One Daoist story in particular had stuck out in his mind when he'd first heard it because of how it'd resonated with his own life as well. It was called 'Feeding The Clothes.' In it, a sage showed up at a friend's house in common clothes, only to be turned away by the help at the door. After returning in his sage's robe and being let in, he began to stuff his pockets with food at the dinner table. When asked about it, he'd answered that 'Since it's clearly my clothes that have really been invited here, not me, it seems only fair that they should be the ones who should be fed your dinner, doesn't it?'

When his exhaustion and lack of training caught up with him while working as a supervisor in one of his parents' factories, he made a rookie mistake that caused one of the workers who worked there to lose one of his arms in one of the fabric machines. Wracked with guilt, Klein wanted to quit on the spot, and he begged his parents to make sure that the wounded worker would receive worker's compensation from them because of what had happened to him.

His parents told him that the worker had been fired for his incompetence and that he would receive nothing. Any admission of guilt on their part would have made the company look terrible. They'd dismissed his desire to quit as a panic reaction that he should shrug off as well. They'd told him that it'd been more important for him to think about the long-term well-being of their company than about how he felt about a stranger right now, to get his priorities straight. Nepotism existed for a reason, and all builders of great empires had had to make sacrifices and to learn to put their own interests first. You had to break some eggs to make an omelet, didn't you?

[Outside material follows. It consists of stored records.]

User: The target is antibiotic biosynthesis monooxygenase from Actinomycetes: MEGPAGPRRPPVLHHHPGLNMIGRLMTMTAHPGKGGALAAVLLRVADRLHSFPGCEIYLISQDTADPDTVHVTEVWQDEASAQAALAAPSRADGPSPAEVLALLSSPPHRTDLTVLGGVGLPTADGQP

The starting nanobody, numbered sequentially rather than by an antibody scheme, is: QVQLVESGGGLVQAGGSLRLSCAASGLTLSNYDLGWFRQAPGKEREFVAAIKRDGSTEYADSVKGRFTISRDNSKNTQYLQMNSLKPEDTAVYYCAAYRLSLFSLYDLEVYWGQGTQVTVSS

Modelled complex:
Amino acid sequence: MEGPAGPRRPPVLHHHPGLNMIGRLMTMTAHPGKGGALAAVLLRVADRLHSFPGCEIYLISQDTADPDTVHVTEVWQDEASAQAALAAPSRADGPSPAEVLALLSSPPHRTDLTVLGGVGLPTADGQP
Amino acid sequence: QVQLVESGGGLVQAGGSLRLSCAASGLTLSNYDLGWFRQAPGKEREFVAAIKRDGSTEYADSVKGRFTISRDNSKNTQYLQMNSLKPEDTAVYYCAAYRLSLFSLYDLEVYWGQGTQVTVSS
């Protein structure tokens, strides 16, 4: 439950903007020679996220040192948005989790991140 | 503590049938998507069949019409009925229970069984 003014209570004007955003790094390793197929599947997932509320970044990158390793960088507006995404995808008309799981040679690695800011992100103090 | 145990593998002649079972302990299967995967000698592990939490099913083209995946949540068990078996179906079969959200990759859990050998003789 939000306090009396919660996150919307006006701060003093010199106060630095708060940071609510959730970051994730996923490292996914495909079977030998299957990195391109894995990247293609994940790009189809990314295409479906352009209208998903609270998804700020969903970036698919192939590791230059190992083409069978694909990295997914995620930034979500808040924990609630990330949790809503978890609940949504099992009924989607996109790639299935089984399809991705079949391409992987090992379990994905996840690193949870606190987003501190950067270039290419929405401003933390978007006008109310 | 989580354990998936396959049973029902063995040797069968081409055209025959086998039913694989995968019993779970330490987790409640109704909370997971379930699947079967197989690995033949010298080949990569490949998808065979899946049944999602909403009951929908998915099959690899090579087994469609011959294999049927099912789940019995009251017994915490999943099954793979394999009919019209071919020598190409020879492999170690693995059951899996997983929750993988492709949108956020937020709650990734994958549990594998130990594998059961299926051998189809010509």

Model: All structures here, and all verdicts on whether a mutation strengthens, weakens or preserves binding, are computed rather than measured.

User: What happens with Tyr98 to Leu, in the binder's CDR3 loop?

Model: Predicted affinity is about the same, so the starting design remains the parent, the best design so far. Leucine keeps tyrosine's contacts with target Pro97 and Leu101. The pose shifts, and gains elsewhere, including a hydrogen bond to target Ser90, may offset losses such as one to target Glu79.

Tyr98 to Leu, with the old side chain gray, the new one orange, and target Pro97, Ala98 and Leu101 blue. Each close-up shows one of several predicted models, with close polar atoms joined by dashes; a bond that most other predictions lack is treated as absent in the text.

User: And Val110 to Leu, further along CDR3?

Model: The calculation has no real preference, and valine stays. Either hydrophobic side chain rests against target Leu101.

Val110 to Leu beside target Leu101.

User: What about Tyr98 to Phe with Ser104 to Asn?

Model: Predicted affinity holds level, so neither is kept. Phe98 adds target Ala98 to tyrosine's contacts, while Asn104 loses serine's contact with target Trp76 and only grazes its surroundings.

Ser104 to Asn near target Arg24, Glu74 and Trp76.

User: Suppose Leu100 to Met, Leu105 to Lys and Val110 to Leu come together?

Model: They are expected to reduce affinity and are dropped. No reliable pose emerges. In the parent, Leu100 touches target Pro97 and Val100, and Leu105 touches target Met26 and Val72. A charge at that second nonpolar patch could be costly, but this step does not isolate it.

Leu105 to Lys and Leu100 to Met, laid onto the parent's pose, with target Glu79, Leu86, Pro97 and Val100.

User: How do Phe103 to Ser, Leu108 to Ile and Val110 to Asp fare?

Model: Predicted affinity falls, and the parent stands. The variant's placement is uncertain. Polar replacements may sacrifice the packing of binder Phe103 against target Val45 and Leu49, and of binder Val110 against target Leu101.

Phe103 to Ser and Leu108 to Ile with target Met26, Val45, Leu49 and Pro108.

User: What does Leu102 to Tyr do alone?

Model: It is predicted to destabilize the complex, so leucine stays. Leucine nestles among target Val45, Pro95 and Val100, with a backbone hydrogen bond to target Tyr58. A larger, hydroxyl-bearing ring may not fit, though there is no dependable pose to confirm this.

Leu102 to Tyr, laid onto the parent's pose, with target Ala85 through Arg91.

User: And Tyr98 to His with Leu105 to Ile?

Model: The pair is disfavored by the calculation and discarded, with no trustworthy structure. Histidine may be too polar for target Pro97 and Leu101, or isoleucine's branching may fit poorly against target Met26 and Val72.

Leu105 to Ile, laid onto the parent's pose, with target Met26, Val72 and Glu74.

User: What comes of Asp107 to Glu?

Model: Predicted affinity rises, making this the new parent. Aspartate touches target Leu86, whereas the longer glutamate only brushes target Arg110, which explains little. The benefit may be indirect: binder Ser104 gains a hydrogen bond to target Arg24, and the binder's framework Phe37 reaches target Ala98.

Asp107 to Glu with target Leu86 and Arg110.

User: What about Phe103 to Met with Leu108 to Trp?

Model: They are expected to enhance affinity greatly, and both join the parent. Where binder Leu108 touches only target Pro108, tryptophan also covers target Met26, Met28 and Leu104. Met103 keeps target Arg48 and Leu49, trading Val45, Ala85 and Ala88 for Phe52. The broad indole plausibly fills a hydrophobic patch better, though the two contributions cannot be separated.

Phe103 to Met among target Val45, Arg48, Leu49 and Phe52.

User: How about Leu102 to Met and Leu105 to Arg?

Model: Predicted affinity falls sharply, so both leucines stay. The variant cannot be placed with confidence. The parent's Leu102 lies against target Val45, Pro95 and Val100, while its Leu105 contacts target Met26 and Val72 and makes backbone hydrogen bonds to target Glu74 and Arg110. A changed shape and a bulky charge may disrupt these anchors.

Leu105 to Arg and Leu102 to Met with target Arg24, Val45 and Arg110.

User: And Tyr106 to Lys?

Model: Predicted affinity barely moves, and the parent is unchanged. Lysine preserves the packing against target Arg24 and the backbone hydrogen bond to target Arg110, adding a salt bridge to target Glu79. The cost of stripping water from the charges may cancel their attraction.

At that point he really did feel like he had been 'feeding the clothes,' but in a much ghastlier, unanticipated way. He felt as though the entire fabric factory, and possibly the entire clothing industry by extension, was just this big, gigantic monster and that, by sacrificing their workers' lives to have them be engulfed by this monster, his parents were feeding it, like collaborators securing their own advantage by feeding other people to a dark and evil god.

He thought about the meaning of 'wu wei.'

All his life, he had felt rushed into making rash decisions that had ended up being bad for him and bad for other people because he had felt compelled to give in to social pressure. The idea that he could react to social pressure by calmly saying 'No, I don't think I'm going to do that' had never fully occurred to him, or at least never with this level of emotional clarity. If there had ever been a time for him to learn to make decisions on his own terms, it'd been now.

That night, Klein renounced Christianity, broke up with his girlfriend, quit his job, dropped out of college, and ran away from home into the wilderness.